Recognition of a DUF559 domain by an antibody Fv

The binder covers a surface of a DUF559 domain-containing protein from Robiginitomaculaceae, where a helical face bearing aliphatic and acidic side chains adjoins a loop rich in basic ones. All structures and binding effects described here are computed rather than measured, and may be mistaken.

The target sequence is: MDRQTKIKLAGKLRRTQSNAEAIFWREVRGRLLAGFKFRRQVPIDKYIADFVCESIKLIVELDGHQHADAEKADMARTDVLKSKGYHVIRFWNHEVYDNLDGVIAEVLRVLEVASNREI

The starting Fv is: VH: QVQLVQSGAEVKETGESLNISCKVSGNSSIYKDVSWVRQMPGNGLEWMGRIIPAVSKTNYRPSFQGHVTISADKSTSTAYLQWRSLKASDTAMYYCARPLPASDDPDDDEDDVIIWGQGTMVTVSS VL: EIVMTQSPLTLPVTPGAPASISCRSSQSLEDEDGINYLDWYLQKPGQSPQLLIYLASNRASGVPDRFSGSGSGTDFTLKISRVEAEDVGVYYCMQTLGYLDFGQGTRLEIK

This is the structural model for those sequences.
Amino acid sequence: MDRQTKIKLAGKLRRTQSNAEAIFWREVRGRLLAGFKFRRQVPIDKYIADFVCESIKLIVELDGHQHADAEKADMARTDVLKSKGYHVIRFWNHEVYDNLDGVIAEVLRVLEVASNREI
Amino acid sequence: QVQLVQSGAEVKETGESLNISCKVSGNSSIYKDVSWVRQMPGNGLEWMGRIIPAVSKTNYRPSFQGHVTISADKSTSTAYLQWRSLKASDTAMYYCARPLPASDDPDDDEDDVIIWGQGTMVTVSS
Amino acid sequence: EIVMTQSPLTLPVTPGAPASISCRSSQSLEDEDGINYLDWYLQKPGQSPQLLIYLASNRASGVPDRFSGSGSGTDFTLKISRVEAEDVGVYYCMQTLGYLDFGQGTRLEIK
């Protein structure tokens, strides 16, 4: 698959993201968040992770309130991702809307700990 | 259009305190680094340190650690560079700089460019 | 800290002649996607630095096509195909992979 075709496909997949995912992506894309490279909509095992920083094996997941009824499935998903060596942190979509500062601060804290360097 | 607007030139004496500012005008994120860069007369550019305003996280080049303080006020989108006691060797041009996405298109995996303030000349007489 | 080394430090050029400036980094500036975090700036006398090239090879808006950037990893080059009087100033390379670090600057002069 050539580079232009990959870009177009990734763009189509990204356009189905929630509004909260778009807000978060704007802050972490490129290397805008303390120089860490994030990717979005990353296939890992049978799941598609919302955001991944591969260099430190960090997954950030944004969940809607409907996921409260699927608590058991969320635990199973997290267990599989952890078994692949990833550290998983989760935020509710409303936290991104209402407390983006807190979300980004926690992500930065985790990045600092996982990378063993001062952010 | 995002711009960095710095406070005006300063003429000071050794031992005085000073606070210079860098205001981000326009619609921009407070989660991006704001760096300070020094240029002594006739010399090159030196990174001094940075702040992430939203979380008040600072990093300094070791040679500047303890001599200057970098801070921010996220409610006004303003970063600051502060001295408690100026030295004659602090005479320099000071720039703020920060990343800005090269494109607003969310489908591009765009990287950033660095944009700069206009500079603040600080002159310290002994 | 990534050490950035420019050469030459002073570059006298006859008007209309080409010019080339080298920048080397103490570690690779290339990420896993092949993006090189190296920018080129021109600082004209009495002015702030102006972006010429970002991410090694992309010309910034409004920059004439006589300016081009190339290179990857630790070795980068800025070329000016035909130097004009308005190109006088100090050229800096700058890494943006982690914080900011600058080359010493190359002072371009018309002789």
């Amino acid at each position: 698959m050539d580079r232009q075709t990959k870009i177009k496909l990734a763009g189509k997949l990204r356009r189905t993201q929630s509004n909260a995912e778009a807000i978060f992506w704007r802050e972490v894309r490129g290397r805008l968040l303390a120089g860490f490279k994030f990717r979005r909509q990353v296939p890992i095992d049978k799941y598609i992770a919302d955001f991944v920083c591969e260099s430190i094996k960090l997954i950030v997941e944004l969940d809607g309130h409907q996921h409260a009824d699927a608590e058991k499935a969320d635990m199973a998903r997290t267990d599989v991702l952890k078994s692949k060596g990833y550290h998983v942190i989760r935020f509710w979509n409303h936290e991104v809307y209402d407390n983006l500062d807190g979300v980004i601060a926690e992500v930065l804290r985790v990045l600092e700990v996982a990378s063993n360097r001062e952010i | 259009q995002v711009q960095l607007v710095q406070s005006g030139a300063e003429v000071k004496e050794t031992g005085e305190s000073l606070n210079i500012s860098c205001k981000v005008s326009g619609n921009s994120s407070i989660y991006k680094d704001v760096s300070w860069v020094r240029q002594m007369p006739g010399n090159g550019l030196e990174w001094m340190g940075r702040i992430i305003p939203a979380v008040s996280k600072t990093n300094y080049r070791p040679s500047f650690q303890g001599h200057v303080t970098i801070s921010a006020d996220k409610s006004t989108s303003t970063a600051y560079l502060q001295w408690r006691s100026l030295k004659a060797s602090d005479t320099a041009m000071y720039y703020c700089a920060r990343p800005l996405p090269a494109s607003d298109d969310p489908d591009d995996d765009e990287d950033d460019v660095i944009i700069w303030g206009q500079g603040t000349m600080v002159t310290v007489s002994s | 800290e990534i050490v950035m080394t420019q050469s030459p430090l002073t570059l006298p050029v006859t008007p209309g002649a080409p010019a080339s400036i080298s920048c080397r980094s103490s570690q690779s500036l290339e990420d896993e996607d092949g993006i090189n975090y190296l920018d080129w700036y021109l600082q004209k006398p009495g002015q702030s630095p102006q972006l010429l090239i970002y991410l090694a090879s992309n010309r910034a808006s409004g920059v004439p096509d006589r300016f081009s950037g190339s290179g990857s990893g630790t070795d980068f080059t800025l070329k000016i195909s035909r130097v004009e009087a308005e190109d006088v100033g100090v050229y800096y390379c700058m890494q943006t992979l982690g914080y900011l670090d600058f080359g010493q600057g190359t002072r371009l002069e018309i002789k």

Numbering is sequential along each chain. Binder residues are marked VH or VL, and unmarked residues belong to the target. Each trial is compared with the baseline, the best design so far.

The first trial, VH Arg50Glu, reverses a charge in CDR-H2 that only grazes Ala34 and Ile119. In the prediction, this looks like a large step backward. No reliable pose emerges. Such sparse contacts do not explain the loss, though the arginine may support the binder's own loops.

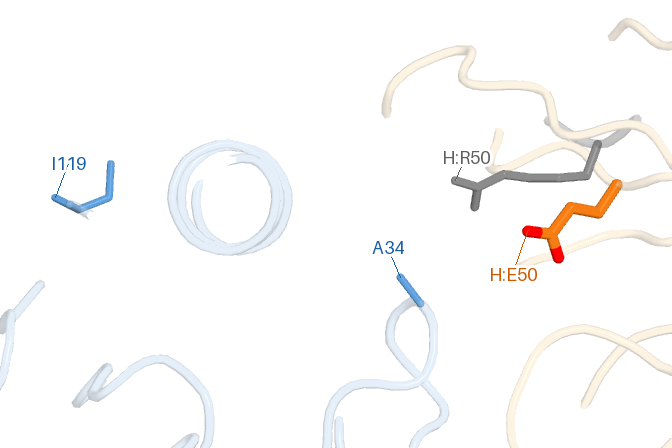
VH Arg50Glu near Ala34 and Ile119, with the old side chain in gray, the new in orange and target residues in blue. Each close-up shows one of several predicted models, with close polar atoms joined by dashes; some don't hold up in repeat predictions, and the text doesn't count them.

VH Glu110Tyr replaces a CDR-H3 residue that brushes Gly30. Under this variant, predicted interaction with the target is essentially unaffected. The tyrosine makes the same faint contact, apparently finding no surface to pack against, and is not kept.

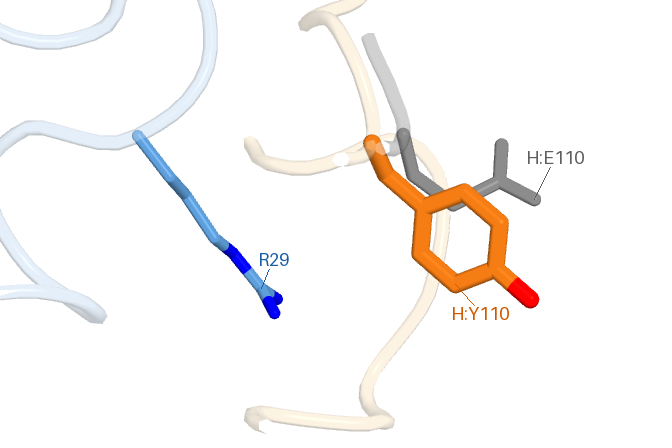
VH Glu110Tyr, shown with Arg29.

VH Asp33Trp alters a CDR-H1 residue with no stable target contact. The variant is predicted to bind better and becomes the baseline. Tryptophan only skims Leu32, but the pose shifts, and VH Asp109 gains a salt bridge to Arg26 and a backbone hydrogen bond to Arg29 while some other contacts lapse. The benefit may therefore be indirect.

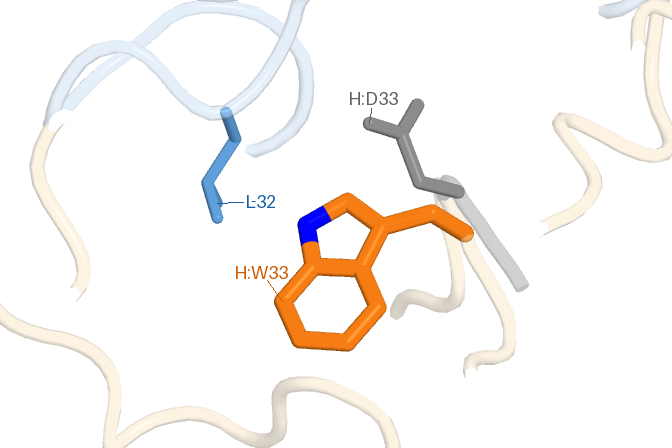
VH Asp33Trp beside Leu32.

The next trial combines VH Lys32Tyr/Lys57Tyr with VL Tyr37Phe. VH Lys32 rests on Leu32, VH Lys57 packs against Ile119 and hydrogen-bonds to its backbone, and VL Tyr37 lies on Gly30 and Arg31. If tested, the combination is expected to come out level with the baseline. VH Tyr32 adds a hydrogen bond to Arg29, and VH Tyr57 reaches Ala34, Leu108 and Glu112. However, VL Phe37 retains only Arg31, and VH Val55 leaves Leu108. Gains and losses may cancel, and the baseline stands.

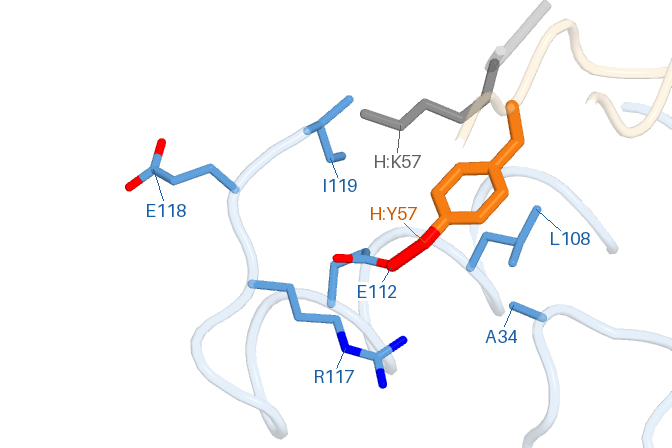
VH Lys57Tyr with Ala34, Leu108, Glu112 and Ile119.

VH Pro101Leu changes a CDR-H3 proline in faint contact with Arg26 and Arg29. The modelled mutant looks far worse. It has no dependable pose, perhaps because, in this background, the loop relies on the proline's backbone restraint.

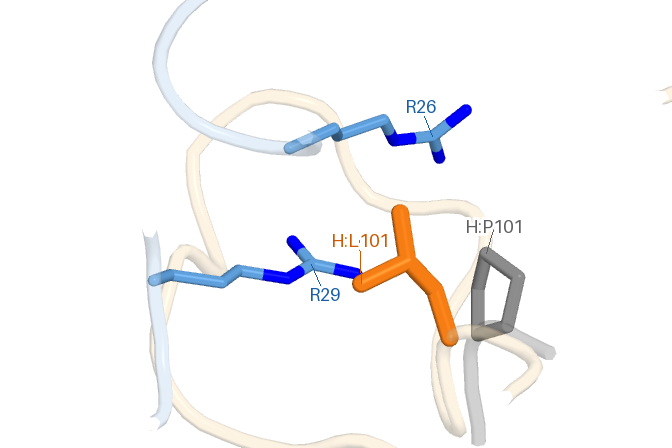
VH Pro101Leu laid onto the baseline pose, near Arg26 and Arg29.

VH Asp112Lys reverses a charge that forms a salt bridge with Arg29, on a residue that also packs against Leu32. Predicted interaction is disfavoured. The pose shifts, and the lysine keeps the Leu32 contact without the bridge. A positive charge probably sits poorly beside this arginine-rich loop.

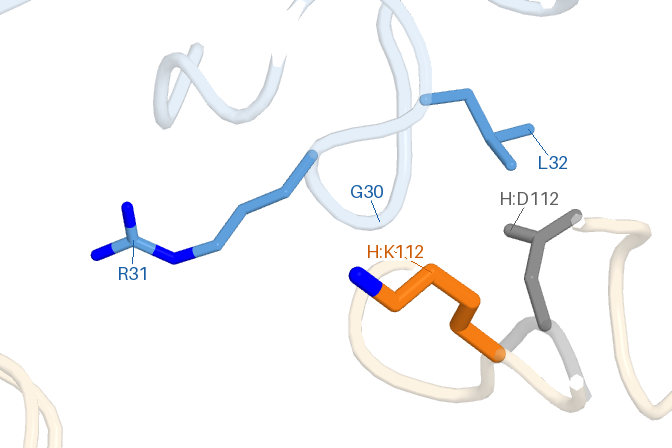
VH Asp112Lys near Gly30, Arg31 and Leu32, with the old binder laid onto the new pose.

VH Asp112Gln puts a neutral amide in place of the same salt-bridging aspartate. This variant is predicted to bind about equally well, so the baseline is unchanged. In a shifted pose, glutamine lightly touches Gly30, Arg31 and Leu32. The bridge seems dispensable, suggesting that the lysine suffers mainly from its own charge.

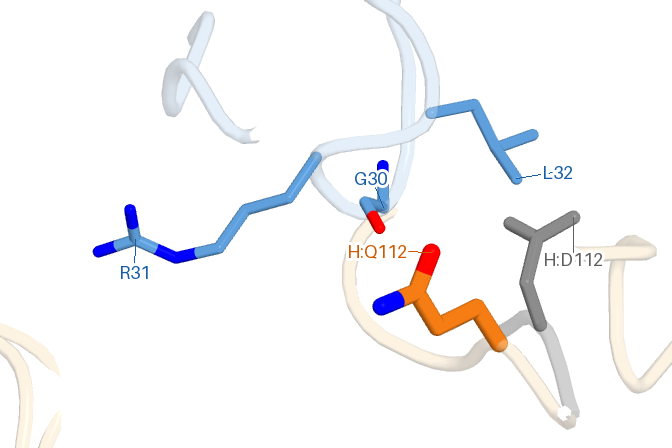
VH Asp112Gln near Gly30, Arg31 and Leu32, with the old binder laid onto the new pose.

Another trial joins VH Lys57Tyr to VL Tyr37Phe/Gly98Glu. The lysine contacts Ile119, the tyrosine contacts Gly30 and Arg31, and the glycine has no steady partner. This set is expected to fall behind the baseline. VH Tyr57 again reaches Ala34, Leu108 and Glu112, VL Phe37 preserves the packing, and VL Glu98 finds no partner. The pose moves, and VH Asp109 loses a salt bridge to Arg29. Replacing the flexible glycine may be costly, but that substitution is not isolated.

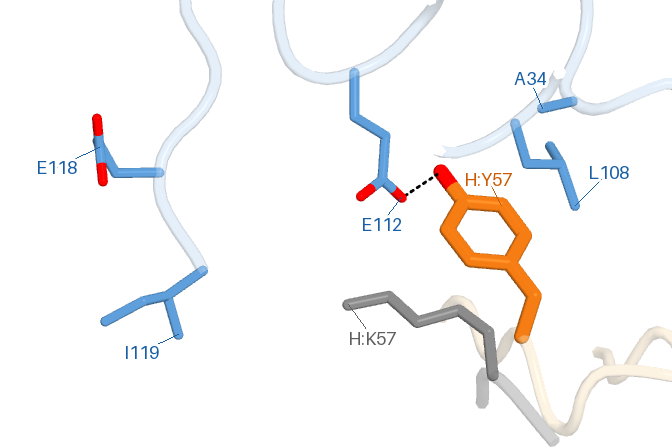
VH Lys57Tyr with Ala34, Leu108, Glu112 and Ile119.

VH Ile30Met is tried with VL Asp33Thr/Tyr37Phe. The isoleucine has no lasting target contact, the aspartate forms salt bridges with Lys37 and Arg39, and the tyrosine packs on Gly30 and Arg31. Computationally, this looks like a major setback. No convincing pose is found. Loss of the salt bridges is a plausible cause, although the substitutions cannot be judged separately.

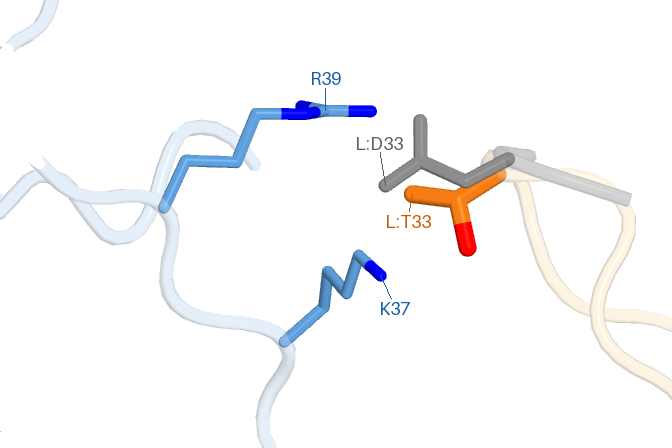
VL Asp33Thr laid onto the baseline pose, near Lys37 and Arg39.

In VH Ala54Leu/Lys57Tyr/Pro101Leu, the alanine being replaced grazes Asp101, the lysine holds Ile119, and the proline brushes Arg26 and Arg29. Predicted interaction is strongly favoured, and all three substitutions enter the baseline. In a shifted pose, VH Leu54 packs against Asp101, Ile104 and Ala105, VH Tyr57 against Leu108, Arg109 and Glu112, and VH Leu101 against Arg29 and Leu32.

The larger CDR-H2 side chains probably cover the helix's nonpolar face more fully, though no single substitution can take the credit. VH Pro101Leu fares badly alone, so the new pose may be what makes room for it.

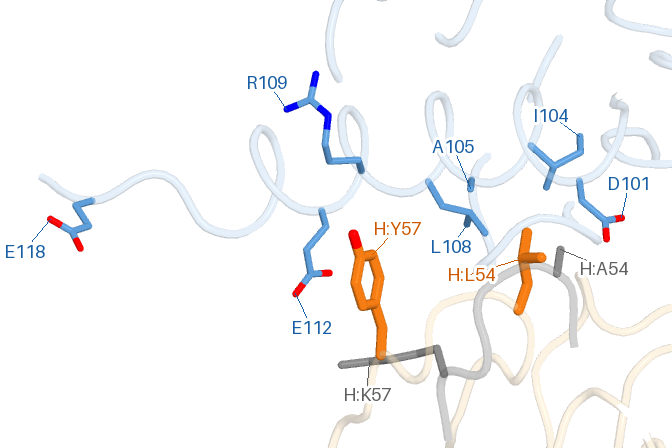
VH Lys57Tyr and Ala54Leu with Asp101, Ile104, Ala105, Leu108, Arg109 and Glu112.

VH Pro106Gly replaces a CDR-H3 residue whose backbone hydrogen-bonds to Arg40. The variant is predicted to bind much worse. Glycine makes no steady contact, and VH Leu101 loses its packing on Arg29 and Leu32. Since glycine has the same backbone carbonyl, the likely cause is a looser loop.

_What needs to be done_
Please copy every line from the entries that includes the word "onto".

_Response to this task_
VH Pro101Leu laid onto the baseline pose, near Arg26 and Arg29.
VH Asp112Lys near Gly30, Arg31 and Leu32, with the old binder laid onto the new pose.
VH Asp112Gln near Gly30, Arg31 and Leu32, with the old binder laid onto the new pose.
VL Asp33Thr laid onto the baseline pose, near Lys37 and Arg39.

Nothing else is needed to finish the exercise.